*** Opening of Dataset content ***
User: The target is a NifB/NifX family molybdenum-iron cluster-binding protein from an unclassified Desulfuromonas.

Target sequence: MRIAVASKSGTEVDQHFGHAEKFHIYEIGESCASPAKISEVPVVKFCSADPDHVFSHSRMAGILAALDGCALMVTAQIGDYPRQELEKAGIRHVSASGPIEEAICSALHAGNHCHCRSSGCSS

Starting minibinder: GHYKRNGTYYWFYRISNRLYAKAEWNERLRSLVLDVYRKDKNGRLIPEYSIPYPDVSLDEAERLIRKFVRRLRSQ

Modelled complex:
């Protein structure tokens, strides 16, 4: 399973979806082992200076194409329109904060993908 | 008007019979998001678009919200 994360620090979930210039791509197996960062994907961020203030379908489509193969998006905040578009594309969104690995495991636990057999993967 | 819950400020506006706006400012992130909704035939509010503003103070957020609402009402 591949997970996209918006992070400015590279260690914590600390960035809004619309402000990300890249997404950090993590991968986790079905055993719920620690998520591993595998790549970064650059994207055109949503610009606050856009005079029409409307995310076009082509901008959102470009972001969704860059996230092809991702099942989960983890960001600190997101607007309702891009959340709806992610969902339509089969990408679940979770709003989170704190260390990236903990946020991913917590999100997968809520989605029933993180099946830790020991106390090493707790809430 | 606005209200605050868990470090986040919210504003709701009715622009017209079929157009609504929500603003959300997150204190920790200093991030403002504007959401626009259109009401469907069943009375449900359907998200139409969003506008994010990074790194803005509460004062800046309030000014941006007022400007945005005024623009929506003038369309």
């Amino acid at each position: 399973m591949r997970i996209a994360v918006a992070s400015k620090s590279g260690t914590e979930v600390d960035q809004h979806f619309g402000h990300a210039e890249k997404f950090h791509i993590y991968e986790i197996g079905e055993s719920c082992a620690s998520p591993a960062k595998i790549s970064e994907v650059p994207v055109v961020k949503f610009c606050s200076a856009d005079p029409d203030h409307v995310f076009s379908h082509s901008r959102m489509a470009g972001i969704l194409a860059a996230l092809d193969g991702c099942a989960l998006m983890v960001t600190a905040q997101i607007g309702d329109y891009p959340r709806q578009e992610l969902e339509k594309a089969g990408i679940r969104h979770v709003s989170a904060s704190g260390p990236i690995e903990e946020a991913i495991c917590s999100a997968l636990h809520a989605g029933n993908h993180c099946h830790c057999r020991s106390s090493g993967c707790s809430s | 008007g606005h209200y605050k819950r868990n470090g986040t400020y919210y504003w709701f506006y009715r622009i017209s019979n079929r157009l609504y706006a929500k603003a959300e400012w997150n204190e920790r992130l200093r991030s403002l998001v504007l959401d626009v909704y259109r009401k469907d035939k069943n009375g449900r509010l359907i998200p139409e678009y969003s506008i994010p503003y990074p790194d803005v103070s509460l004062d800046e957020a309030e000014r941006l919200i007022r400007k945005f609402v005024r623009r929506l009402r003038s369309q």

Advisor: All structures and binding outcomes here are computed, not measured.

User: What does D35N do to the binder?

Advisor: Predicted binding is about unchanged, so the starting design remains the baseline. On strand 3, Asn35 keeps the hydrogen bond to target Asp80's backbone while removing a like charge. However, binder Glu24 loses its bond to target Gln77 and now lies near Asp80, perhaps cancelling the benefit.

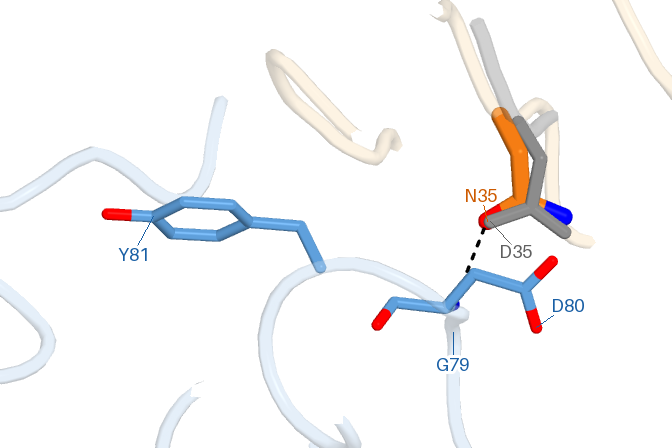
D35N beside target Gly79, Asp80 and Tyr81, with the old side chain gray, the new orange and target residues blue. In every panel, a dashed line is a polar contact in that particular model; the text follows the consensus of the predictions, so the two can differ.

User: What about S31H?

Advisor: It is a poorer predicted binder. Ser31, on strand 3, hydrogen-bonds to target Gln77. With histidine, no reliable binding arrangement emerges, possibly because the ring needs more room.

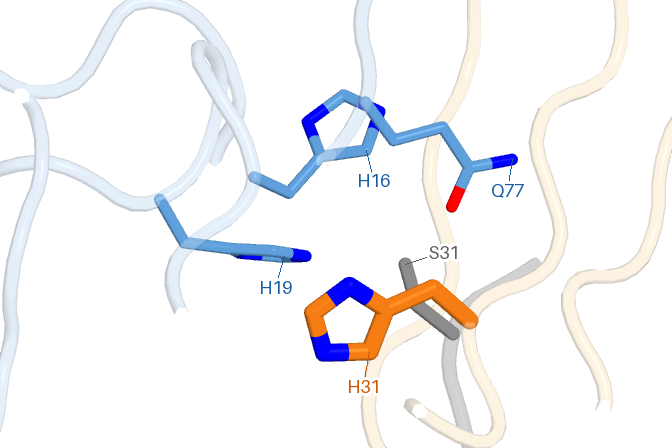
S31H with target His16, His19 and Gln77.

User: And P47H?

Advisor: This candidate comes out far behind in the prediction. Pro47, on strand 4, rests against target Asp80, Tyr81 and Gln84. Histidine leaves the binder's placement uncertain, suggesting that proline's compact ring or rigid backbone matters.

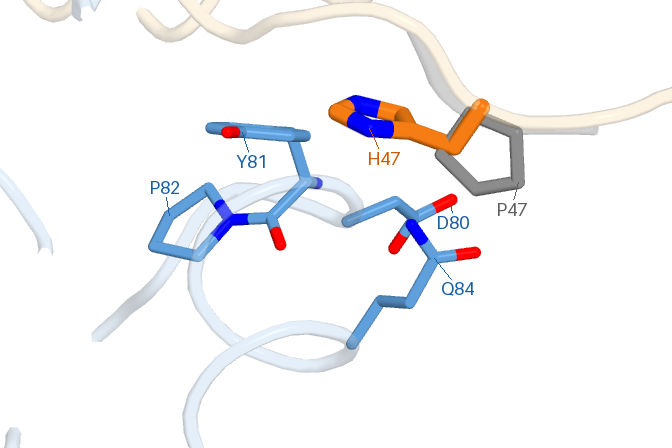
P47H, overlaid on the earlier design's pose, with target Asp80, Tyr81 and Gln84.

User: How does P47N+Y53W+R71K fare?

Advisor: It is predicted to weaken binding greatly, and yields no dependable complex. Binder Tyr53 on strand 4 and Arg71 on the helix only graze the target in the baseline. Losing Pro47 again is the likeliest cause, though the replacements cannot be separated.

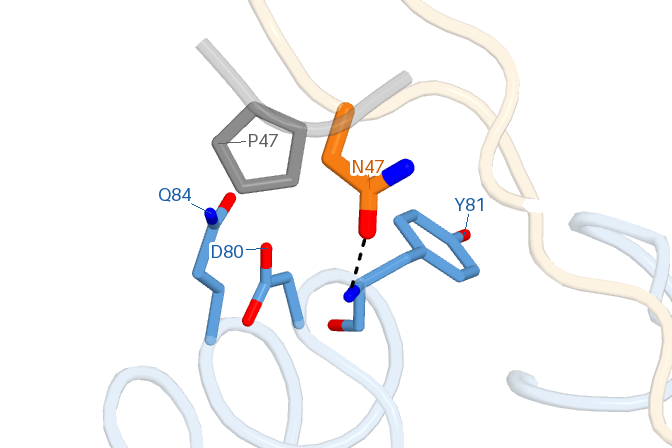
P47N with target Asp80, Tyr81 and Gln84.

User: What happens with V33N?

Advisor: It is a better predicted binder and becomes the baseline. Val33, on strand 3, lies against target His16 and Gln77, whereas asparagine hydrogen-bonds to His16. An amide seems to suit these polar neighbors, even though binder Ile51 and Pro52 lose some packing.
*** Close of Dataset content ***
_Description of the task_
Say how many lines of the data hold the string "binding". Reply with the number alone.

_Written answer_
5